The U.S. stock market has pared back heavy losses it posted earlier in the week after U.S. President Donald Trump relented on his threat to slap European and NATO nations with tariffs for opposing his push to acquire Greenland. Trump also ruled out the use of military force to take over the semi-autonomous Danish territory, but said the U.S. will still pursue ownership of the country.
In contrast, oil prices have reversed course, slipping nearly 2% after Trump softened threats against Greenland and Iran. While President Trump dominated headlines and discussions at the World Economic Forum (WEF) in Davos 2026 with his Greenland push and concerns over globalism, his controversial claims about renewable energy also drew attention. To wit, Trump claimed that the North Sea has 500 years of Oil & Gas reserves left, and dismissed Europe’s green energy policies as a “scam”. Trump also renewed his criticism of the UK government for restricting oil and gas drilling in the North Sea, as well as its decision to retain the energy profits levy (EPL).
“The United Kingdom produces just one-third of the total energy from all sources that it did in 1999 – think of that, one-third – and they’re sitting on top of the North Sea, one of the greatest reserves anywhere in the world, but they don’t use it, and that’s one reason why their energy has reached catastrophically low levels, with equally high prices,” Trump said.
“There are windmills all over Europe. There are windmills all over the place, and they are losers. One thing I’ve noticed is that the more windmills a country has, the more money that country loses and the worse that country is doing,” Trump said, also claiming that China manufactures windmills and sells them at huge profits but never installs them itself.

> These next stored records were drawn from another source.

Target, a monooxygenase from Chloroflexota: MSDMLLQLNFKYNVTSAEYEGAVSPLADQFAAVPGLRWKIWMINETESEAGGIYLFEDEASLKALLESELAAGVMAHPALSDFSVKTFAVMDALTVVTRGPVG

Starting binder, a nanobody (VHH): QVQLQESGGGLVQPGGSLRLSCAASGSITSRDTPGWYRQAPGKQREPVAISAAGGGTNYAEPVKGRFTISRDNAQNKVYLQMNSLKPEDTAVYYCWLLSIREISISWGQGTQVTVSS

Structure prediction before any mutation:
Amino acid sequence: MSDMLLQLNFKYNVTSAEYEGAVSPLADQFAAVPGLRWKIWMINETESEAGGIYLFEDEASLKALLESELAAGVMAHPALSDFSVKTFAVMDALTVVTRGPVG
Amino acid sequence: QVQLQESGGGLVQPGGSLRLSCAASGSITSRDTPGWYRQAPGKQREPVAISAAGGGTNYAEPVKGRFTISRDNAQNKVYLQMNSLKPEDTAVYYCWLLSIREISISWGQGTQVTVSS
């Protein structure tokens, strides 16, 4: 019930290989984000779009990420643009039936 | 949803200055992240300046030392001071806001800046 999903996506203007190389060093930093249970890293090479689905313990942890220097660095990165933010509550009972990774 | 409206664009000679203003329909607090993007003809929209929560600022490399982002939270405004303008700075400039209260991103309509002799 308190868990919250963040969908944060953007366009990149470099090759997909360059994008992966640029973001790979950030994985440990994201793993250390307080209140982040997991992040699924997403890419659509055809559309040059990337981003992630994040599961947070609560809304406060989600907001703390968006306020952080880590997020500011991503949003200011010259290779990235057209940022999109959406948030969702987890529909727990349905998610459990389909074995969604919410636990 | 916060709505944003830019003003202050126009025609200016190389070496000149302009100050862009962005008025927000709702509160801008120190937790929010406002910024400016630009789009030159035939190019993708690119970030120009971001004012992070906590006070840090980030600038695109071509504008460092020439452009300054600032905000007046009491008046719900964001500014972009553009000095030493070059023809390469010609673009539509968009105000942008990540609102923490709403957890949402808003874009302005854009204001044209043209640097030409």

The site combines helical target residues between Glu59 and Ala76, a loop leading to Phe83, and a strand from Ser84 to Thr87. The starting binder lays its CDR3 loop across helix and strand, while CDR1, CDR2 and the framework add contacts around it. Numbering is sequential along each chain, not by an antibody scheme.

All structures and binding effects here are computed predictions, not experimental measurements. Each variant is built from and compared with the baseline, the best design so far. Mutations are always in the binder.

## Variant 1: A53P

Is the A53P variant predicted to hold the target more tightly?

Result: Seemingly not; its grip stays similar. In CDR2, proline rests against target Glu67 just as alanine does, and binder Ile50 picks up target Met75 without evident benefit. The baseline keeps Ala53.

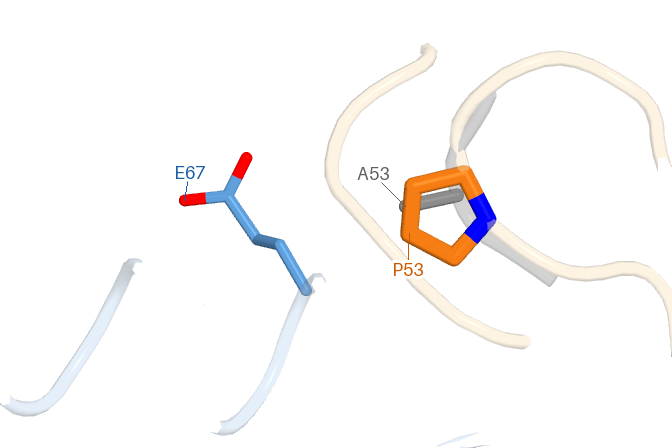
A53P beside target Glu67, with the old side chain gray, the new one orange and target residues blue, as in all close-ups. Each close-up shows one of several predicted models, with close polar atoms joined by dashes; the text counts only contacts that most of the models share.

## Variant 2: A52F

However, many of Trump’s claims are verifiably false. The North Sea is a mature oil and gas province, meaning much of the easily accessible oil and gas has already been produced, with over 90% of recoverable reserves extracted in the UK sector.

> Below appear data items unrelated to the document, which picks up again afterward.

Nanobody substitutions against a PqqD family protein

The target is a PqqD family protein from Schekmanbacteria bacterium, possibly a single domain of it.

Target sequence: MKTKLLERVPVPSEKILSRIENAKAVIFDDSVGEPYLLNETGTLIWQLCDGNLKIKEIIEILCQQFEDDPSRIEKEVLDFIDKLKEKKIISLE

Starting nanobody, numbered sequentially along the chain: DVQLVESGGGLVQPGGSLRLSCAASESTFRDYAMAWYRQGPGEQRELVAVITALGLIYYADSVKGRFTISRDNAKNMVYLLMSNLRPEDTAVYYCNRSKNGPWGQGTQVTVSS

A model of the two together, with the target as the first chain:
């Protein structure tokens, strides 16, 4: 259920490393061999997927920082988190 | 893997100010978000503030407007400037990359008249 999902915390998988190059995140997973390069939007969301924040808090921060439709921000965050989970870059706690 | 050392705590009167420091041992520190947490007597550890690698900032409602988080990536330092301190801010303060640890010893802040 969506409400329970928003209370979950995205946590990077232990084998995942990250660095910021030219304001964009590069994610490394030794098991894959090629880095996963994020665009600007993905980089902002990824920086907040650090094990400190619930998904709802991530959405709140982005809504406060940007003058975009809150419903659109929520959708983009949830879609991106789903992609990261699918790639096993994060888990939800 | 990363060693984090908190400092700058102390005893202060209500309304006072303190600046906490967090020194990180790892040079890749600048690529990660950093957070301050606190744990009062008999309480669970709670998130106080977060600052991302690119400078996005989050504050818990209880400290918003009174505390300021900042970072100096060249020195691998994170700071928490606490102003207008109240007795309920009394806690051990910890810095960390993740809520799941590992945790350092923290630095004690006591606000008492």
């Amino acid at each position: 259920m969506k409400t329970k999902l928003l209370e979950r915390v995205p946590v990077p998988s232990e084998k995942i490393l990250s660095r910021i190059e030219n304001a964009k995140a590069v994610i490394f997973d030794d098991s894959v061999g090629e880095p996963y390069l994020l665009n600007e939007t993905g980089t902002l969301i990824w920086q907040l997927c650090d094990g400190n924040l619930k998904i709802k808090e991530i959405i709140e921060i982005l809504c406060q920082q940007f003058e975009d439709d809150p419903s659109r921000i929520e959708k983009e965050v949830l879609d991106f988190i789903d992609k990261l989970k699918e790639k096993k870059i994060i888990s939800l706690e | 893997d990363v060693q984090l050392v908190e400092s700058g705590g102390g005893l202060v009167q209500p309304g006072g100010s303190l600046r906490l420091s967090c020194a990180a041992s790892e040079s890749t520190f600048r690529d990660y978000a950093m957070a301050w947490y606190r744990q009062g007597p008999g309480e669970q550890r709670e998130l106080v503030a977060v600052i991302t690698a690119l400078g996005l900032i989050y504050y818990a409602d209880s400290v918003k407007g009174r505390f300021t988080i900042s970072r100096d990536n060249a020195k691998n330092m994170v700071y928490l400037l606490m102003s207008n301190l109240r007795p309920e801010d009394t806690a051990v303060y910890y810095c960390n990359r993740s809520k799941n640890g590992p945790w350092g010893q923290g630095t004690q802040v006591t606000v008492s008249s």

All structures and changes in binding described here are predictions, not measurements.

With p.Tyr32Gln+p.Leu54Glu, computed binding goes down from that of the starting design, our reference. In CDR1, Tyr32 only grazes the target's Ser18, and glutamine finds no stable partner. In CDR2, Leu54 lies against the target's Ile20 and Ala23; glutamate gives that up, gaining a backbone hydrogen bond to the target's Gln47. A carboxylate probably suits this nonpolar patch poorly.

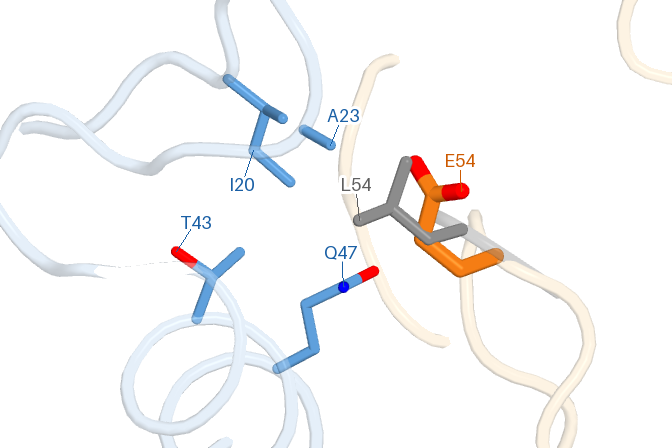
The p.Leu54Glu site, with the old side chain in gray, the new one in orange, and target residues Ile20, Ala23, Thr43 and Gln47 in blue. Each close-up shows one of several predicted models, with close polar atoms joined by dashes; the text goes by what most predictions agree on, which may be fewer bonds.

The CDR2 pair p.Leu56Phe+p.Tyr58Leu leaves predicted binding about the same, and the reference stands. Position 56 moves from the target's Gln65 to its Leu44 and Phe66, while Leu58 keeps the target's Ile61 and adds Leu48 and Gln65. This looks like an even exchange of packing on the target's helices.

According to the North Sea Transition Authority (NSTA), the UK's energy regulator, the North Sea has ~2.9 billion barrels of oil equivalent at the end of 2024, suggesting only decades of supply, not hundreds of years as Trump claims.
Indeed, at current production rates, some analyses suggest the remaining reserves might last only about seven years, not centuries, highlighting the extreme overestimation in Trump's claim. The UK’s indigenous crude oil production in 2024 clocked in at ~320,000 barrels per day, enough for just 20% of the country’s consumption. To exacerbate matters, only 13% of that oil is refined in the country, a figure the ECIU has projected will fall to 1% by 2030 as North Sea production continues to decline.
“After more than fifty years, the UK has burned most of its gas and what’s left of the oil is increasingly difficult and expensive to extract,’’ Tessa Khan, executive director at environmental campaign group Uplift, said. “Regardless of any new drilling, the UK will be dependent on gas imports for nearly two-thirds of its gas in just five years time and almost 100 per cent by 2050.”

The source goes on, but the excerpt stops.